[GIVEN DATA]

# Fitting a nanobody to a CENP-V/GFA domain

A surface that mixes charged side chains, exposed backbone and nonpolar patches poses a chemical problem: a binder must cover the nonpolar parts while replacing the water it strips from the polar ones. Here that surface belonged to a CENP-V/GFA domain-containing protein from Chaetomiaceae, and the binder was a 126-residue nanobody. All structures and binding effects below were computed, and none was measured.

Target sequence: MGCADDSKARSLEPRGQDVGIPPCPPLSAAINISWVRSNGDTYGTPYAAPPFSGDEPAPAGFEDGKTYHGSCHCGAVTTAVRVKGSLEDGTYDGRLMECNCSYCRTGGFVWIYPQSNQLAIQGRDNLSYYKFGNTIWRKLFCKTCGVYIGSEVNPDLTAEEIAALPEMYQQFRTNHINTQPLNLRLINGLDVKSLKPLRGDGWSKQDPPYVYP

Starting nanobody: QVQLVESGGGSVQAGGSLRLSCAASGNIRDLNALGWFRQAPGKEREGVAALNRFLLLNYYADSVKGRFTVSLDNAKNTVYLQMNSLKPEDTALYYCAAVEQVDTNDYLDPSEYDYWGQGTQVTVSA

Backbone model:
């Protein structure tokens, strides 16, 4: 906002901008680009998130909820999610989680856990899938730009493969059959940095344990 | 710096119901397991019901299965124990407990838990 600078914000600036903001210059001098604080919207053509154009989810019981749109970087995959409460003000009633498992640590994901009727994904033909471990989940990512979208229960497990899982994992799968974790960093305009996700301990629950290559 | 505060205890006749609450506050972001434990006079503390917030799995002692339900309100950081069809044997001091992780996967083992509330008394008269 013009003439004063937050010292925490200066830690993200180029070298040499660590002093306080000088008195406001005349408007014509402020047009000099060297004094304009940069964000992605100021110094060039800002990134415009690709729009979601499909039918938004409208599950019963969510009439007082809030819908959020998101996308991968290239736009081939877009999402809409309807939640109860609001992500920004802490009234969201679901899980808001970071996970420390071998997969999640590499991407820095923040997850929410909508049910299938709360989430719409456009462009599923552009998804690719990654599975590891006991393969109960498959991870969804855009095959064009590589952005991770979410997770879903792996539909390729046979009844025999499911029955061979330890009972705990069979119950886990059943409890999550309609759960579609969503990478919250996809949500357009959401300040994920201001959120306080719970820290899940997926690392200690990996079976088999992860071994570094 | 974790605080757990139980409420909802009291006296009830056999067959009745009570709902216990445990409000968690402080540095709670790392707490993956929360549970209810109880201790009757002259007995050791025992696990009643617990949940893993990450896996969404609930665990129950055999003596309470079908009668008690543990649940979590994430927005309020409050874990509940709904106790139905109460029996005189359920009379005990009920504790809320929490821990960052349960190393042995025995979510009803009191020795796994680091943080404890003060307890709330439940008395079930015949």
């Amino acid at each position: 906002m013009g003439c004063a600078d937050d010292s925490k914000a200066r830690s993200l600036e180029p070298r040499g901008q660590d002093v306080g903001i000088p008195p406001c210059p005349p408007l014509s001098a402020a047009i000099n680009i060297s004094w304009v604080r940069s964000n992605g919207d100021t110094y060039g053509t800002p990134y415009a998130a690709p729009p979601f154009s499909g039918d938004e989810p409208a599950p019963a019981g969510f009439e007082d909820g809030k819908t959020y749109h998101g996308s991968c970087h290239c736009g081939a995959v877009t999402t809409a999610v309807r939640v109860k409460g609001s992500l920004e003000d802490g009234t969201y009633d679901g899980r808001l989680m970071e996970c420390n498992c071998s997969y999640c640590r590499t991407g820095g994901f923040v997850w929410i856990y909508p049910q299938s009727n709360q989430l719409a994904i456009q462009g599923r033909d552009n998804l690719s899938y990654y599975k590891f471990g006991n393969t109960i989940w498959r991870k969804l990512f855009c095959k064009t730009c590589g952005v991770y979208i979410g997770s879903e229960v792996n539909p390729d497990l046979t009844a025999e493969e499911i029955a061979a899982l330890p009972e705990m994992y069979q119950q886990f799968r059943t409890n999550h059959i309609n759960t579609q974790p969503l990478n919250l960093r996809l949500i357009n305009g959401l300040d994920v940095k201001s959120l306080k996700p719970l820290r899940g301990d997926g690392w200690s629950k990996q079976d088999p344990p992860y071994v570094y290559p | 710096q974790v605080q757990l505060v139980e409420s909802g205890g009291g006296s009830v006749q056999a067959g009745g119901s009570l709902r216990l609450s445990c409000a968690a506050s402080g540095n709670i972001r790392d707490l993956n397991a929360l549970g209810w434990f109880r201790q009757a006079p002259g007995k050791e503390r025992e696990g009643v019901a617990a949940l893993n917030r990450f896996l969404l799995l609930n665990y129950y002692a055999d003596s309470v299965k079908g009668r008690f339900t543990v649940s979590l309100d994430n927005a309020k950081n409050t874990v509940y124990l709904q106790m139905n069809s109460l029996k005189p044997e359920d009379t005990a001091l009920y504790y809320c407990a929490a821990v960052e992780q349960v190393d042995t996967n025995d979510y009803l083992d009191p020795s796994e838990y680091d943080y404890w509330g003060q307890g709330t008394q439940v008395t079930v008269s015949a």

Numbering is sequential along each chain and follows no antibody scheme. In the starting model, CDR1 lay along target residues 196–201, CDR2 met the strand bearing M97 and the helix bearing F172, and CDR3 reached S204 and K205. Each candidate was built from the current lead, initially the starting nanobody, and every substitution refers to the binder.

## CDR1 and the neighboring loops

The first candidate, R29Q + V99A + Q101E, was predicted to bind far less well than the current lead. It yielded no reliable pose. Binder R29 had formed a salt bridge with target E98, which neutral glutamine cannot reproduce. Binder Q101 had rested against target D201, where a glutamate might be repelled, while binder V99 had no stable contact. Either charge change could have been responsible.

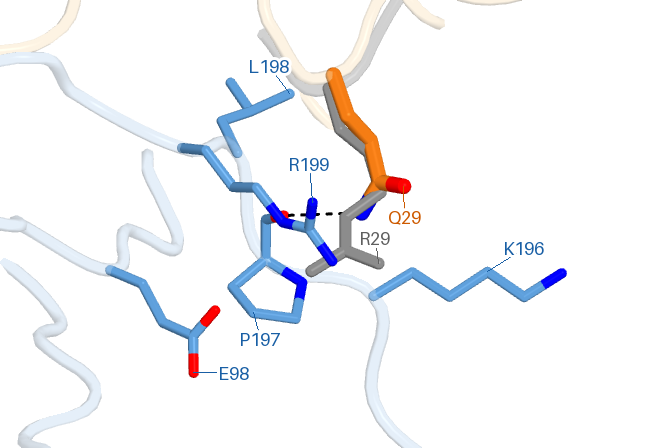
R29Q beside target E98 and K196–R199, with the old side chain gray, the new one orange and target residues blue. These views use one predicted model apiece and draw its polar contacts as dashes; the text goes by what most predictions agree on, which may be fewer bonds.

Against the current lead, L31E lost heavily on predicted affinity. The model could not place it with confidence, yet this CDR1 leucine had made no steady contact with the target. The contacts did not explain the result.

[/GIVEN DATA]

Using the material above, gather every line that includes "candidate".

Numbering is sequential along each chain and follows no antibody scheme. In the starting model, CDR1 lay along target residues 196–201, CDR2 met the strand bearing M97 and the helix bearing F172, and CDR3 reached S204 and K205. Each candidate was built from the current lead, initially the starting nanobody, and every substitution refers to the binder.
The first candidate, R29Q + V99A + Q101E, was predicted to bind far less well than the current lead. It yielded no reliable pose. Binder R29 had formed a salt bridge with target E98, which neutral glutamine cannot reproduce. Binder Q101 had rested against target D201, where a glutamate might be repelled, while binder V99 had no stable contact. Either charge change could have been responsible.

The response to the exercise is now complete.